What you should do
Could you print, exactly as they stand, the lines from the one holding "VH D103G with T65, R72, S79 and G81." to the end of the data below, and nothing more?

Available records
►
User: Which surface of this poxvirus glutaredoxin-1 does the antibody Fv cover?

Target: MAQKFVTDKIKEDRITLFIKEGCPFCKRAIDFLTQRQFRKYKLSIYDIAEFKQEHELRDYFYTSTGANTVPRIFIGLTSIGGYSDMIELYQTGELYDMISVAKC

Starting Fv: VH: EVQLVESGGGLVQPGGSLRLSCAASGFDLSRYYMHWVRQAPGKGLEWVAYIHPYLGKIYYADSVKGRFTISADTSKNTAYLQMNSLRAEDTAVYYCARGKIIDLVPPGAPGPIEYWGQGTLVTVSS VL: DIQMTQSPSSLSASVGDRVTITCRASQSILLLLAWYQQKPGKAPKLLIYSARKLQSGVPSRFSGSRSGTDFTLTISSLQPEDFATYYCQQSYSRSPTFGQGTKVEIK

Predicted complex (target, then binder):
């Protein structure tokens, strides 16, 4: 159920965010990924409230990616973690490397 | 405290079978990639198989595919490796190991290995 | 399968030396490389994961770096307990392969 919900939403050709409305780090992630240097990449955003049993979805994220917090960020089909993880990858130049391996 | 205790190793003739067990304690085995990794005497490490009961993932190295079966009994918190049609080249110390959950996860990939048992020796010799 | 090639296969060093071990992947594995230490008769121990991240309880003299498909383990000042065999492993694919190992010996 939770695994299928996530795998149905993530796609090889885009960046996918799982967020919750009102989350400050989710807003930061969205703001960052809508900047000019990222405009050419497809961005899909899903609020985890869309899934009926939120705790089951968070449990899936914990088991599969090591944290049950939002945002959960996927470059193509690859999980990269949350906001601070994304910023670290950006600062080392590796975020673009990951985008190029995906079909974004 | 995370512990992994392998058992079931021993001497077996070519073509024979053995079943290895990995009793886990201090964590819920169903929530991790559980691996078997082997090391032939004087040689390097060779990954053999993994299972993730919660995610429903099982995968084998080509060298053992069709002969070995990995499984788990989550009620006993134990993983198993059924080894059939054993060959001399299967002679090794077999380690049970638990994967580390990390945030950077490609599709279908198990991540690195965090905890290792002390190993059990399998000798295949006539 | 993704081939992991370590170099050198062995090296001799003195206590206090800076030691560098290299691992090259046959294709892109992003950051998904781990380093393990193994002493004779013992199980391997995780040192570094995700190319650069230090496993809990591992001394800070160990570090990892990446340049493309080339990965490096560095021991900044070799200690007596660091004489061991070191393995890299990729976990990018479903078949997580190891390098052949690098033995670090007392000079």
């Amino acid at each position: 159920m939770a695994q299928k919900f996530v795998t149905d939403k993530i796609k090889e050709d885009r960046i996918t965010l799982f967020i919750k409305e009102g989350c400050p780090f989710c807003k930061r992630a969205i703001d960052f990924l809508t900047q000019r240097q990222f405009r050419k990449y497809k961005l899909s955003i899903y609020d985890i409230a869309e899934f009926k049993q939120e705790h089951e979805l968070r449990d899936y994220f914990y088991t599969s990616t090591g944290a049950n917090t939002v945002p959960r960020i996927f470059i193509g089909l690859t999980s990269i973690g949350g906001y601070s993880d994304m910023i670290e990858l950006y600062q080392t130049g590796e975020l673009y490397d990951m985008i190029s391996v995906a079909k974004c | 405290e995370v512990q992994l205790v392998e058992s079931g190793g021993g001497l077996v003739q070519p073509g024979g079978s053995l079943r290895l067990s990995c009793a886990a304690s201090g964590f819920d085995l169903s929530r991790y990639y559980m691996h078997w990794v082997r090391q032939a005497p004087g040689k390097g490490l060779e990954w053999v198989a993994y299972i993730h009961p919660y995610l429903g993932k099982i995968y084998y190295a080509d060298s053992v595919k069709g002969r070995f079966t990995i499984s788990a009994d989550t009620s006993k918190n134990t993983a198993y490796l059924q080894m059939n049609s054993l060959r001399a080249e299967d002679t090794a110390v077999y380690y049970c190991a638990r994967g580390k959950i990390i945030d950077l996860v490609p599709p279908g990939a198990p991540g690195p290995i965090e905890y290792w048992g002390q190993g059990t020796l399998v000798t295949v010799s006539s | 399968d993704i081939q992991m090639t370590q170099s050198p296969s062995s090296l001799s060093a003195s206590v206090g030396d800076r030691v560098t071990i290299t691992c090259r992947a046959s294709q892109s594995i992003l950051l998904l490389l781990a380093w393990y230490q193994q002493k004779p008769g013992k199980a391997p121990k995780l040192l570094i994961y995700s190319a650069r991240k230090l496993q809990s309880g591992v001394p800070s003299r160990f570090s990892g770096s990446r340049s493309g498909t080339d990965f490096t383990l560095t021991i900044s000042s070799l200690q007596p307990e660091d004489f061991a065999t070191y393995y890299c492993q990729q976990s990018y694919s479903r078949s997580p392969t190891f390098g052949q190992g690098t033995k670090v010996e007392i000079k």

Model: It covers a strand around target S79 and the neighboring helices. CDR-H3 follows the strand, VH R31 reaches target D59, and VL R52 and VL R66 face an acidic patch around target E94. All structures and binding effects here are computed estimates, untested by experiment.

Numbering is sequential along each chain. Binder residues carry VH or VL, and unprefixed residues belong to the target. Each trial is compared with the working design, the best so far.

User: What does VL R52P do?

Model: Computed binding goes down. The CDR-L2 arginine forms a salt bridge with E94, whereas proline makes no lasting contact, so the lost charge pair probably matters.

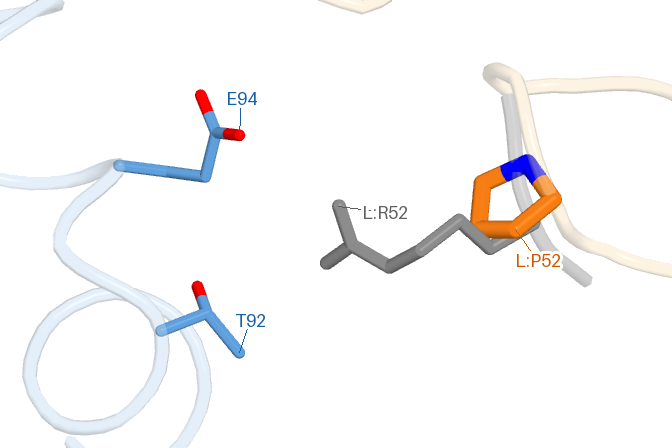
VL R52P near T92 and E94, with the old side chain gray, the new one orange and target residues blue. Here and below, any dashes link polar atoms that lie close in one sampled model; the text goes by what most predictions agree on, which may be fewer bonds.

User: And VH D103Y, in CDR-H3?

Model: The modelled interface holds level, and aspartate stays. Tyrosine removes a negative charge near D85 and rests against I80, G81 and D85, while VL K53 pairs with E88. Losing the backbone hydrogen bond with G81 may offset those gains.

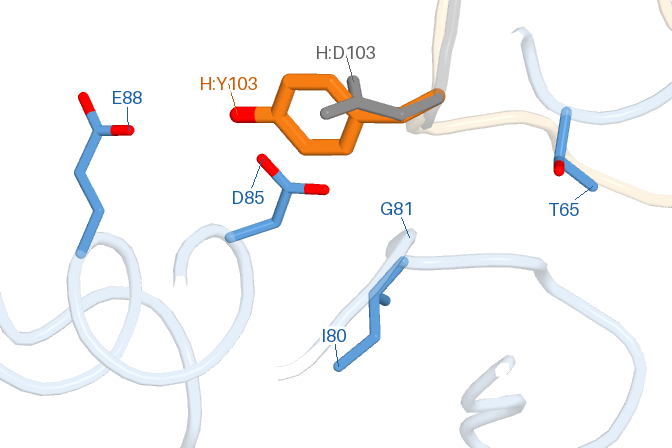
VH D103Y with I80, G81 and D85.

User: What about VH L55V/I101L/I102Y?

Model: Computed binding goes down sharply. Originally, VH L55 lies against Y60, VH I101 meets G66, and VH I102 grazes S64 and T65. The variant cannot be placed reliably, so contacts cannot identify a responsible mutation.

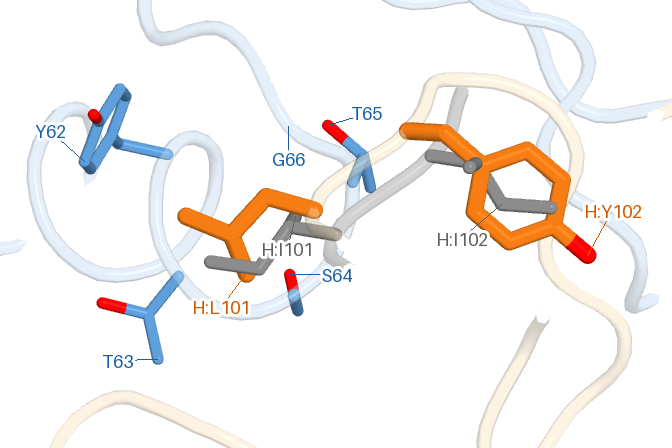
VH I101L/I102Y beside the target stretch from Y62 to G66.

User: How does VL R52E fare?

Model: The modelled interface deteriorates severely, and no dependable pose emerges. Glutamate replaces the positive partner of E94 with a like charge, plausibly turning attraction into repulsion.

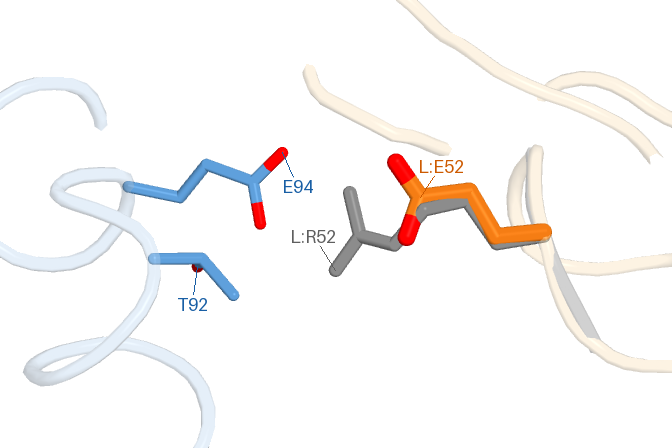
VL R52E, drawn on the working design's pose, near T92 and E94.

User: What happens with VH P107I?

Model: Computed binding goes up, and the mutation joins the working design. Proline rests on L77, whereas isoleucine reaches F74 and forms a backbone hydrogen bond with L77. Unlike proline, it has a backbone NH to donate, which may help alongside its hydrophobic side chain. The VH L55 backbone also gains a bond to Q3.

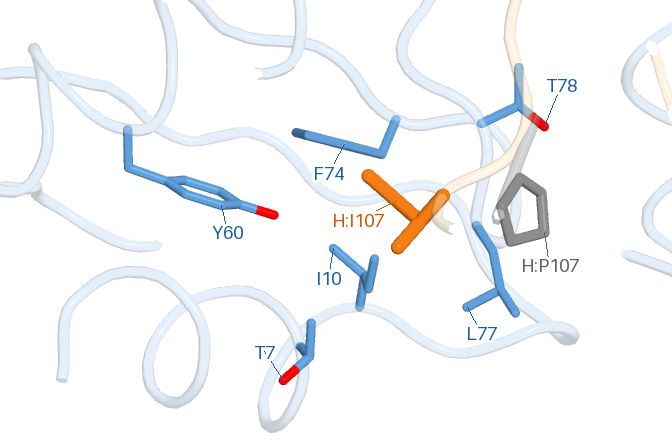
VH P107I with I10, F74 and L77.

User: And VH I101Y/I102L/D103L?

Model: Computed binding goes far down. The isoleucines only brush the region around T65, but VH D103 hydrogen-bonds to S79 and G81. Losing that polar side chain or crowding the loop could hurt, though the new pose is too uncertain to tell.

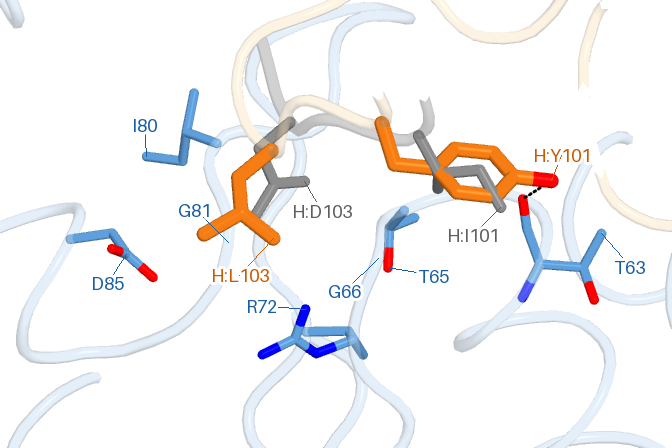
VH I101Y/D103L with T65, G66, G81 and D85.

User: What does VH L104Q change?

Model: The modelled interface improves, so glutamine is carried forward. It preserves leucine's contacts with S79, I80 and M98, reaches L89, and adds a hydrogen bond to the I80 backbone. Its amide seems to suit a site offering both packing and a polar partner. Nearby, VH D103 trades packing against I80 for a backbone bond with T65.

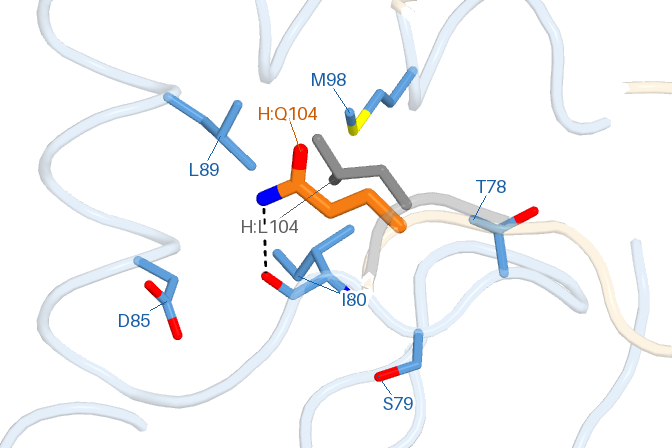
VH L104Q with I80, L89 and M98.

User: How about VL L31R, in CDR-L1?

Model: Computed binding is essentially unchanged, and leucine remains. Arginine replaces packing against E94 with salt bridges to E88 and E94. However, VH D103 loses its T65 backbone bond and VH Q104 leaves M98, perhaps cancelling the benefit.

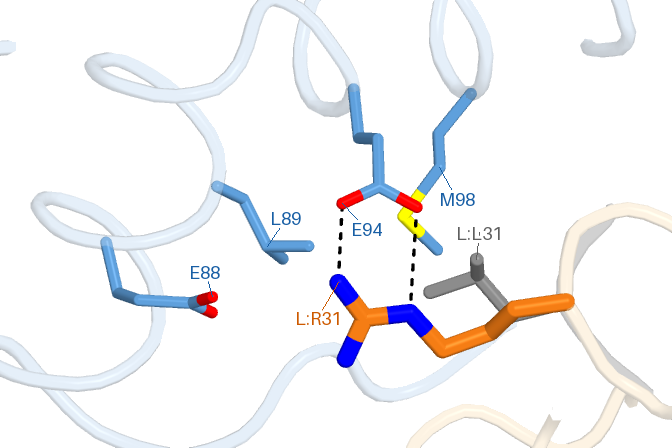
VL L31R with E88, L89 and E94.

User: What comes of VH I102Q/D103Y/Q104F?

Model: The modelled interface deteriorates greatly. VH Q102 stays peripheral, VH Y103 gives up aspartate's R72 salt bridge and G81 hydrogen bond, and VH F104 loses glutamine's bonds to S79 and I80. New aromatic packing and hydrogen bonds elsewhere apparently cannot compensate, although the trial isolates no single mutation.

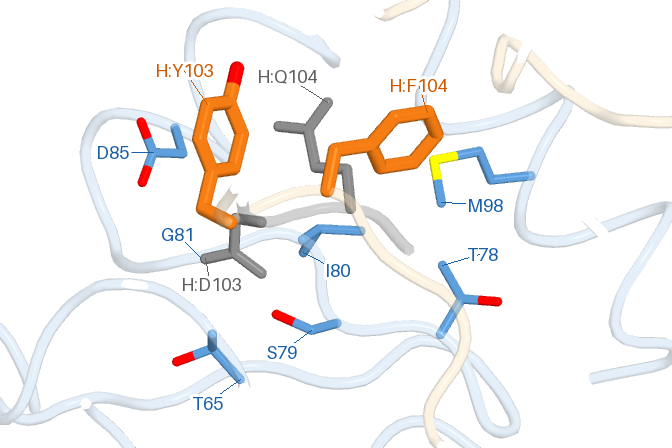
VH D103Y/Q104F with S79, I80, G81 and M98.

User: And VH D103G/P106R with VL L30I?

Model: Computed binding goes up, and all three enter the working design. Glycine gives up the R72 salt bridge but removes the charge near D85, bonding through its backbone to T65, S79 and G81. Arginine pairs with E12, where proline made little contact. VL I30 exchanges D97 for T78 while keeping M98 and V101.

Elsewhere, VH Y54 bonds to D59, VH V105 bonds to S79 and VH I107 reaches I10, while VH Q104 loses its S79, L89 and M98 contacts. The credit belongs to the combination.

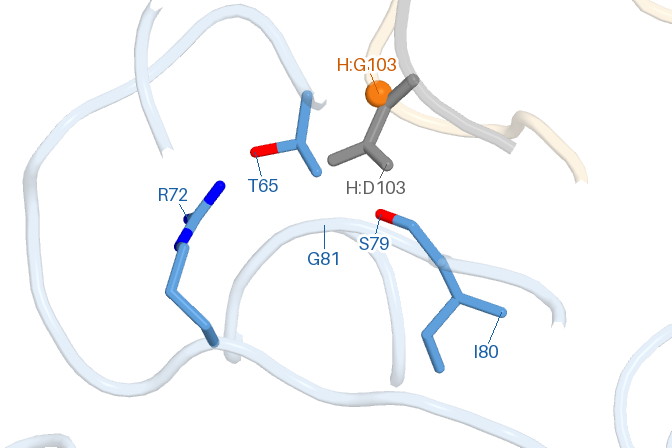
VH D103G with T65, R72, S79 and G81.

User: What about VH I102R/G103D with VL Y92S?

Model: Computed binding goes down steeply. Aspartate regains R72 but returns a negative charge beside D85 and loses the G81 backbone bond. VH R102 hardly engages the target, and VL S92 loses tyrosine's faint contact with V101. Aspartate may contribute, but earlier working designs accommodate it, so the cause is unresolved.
◄
Written solution
VH D103G with T65, R72, S79 and G81.

User: What about VH I102R/G103D with VL Y92S?

Model: Computed binding goes down steeply. Aspartate regains R72 but returns a negative charge beside D85 and loses the G81 backbone bond. VH R102 hardly engages the target, and VL S92 loses tyrosine's faint contact with V101. Aspartate may contribute, but earlier working designs accommodate it, so the cause is unresolved.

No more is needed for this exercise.